Task statement ▸ Leave the pictures aside and copy all the data exactly.

Dataset records ▸
○ ○ ○ ○
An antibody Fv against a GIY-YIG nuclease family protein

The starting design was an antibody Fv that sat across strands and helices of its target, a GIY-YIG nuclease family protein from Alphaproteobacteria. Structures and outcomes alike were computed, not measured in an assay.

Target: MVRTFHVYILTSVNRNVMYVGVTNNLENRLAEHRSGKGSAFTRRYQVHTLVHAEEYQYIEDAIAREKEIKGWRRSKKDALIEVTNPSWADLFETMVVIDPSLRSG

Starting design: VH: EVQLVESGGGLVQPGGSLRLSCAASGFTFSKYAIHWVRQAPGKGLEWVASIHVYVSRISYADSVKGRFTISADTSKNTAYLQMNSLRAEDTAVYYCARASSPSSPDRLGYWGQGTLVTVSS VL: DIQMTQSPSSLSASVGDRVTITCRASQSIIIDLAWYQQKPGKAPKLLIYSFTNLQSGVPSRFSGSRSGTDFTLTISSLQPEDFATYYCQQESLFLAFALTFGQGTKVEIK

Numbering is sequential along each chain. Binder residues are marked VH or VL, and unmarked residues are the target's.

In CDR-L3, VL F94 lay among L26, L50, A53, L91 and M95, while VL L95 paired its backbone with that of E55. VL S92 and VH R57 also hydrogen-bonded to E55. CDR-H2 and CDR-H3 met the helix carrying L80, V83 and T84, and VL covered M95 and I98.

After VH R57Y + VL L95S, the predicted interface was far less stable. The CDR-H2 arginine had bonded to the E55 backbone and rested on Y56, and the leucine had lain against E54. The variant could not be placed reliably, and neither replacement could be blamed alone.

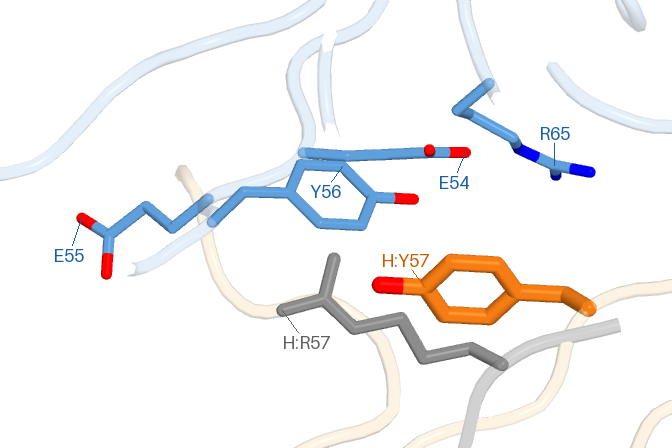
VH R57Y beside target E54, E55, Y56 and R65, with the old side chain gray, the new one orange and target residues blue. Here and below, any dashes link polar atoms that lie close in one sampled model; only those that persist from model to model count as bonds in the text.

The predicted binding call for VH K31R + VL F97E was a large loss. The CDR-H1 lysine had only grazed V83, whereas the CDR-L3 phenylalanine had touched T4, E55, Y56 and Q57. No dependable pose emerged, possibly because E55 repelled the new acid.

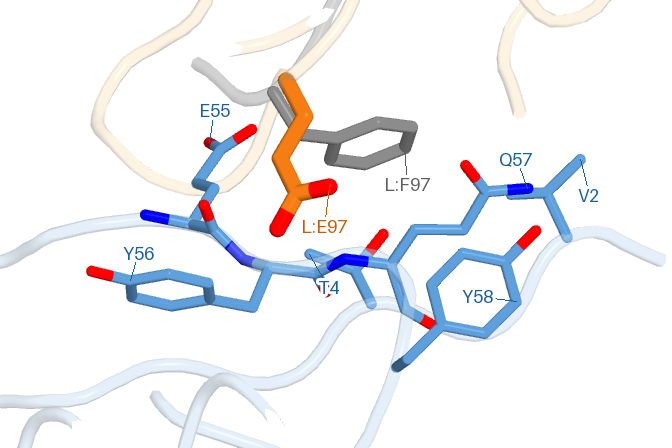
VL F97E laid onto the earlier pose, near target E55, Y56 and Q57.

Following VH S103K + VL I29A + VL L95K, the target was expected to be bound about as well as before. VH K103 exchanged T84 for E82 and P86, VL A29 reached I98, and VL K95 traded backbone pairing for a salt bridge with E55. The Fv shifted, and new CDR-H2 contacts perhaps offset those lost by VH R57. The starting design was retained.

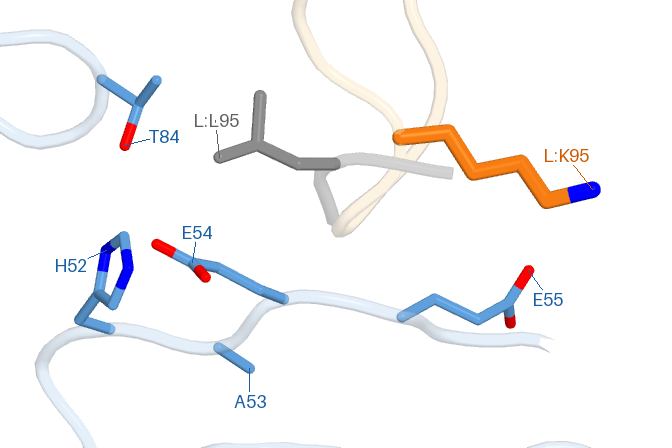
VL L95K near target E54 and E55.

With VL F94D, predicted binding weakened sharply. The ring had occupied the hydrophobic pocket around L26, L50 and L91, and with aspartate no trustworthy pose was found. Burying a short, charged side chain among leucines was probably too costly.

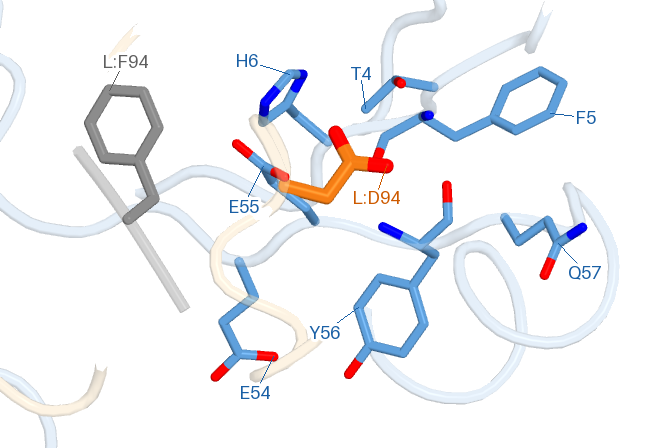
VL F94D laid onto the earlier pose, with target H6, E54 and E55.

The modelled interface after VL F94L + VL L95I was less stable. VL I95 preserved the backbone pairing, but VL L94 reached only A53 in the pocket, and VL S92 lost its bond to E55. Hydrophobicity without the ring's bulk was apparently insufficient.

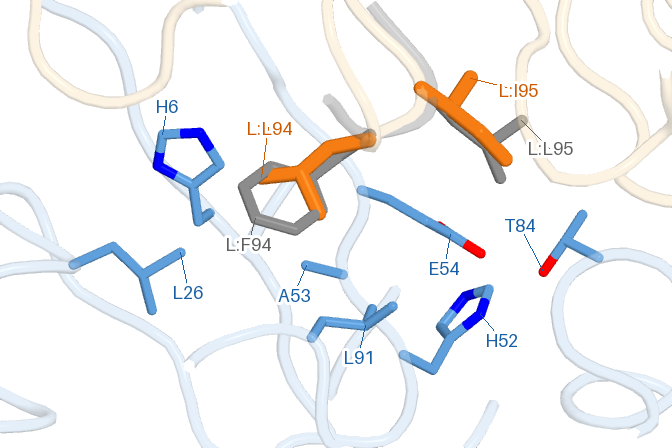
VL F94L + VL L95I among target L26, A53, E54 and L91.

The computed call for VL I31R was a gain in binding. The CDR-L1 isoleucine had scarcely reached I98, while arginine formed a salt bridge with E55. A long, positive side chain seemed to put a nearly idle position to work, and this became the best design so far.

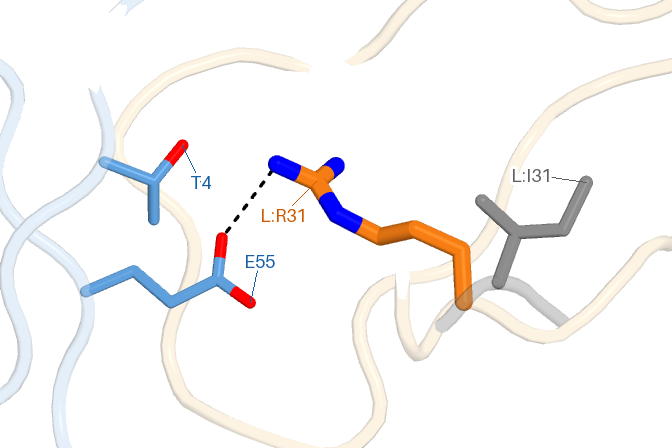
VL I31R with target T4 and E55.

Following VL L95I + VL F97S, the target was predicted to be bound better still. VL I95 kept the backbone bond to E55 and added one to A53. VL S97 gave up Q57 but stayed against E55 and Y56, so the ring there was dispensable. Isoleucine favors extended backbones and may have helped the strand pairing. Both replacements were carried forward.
○ ○ ○ ○
Exercise output ▸
An antibody Fv against a GIY-YIG nuclease family protein

The starting design was an antibody Fv that sat across strands and helices of its target, a GIY-YIG nuclease family protein from Alphaproteobacteria. Structures and outcomes alike were computed, not measured in an assay.

Target: MVRTFHVYILTSVNRNVMYVGVTNNLENRLAEHRSGKGSAFTRRYQVHTLVHAEEYQYIEDAIAREKEIKGWRRSKKDALIEVTNPSWADLFETMVVIDPSLRSG

Starting design: VH: EVQLVESGGGLVQPGGSLRLSCAASGFTFSKYAIHWVRQAPGKGLEWVASIHVYVSRISYADSVKGRFTISADTSKNTAYLQMNSLRAEDTAVYYCARASSPSSPDRLGYWGQGTLVTVSS VL: DIQMTQSPSSLSASVGDRVTITCRASQSIIIDLAWYQQKPGKAPKLLIYSFTNLQSGVPSRFSGSRSGTDFTLTISSLQPEDFATYYCQQESLFLAFALTFGQGTKVEIK

Numbering is sequential along each chain. Binder residues are marked VH or VL, and unmarked residues are the target's.

In CDR-L3, VL F94 lay among L26, L50, A53, L91 and M95, while VL L95 paired its backbone with that of E55. VL S92 and VH R57 also hydrogen-bonded to E55. CDR-H2 and CDR-H3 met the helix carrying L80, V83 and T84, and VL covered M95 and I98.

After VH R57Y + VL L95S, the predicted interface was far less stable. The CDR-H2 arginine had bonded to the E55 backbone and rested on Y56, and the leucine had lain against E54. The variant could not be placed reliably, and neither replacement could be blamed alone.

VH R57Y beside target E54, E55, Y56 and R65, with the old side chain gray, the new one orange and target residues blue. Here and below, any dashes link polar atoms that lie close in one sampled model; only those that persist from model to model count as bonds in the text.

The predicted binding call for VH K31R + VL F97E was a large loss. The CDR-H1 lysine had only grazed V83, whereas the CDR-L3 phenylalanine had touched T4, E55, Y56 and Q57. No dependable pose emerged, possibly because E55 repelled the new acid.

VL F97E laid onto the earlier pose, near target E55, Y56 and Q57.

Following VH S103K + VL I29A + VL L95K, the target was expected to be bound about as well as before. VH K103 exchanged T84 for E82 and P86, VL A29 reached I98, and VL K95 traded backbone pairing for a salt bridge with E55. The Fv shifted, and new CDR-H2 contacts perhaps offset those lost by VH R57. The starting design was retained.

VL L95K near target E54 and E55.

With VL F94D, predicted binding weakened sharply. The ring had occupied the hydrophobic pocket around L26, L50 and L91, and with aspartate no trustworthy pose was found. Burying a short, charged side chain among leucines was probably too costly.

VL F94D laid onto the earlier pose, with target H6, E54 and E55.

The modelled interface after VL F94L + VL L95I was less stable. VL I95 preserved the backbone pairing, but VL L94 reached only A53 in the pocket, and VL S92 lost its bond to E55. Hydrophobicity without the ring's bulk was apparently insufficient.

VL F94L + VL L95I among target L26, A53, E54 and L91.

The computed call for VL I31R was a gain in binding. The CDR-L1 isoleucine had scarcely reached I98, while arginine formed a salt bridge with E55. A long, positive side chain seemed to put a nearly idle position to work, and this became the best design so far.

VL I31R with target T4 and E55.

Following VL L95I + VL F97S, the target was predicted to be bound better still. VL I95 kept the backbone bond to E55 and added one to A53. VL S97 gave up Q57 but stayed against E55 and Y56, so the ring there was dispensable. Isoleucine favors extended backbones and may have helped the strand pairing. Both replacements were carried forward.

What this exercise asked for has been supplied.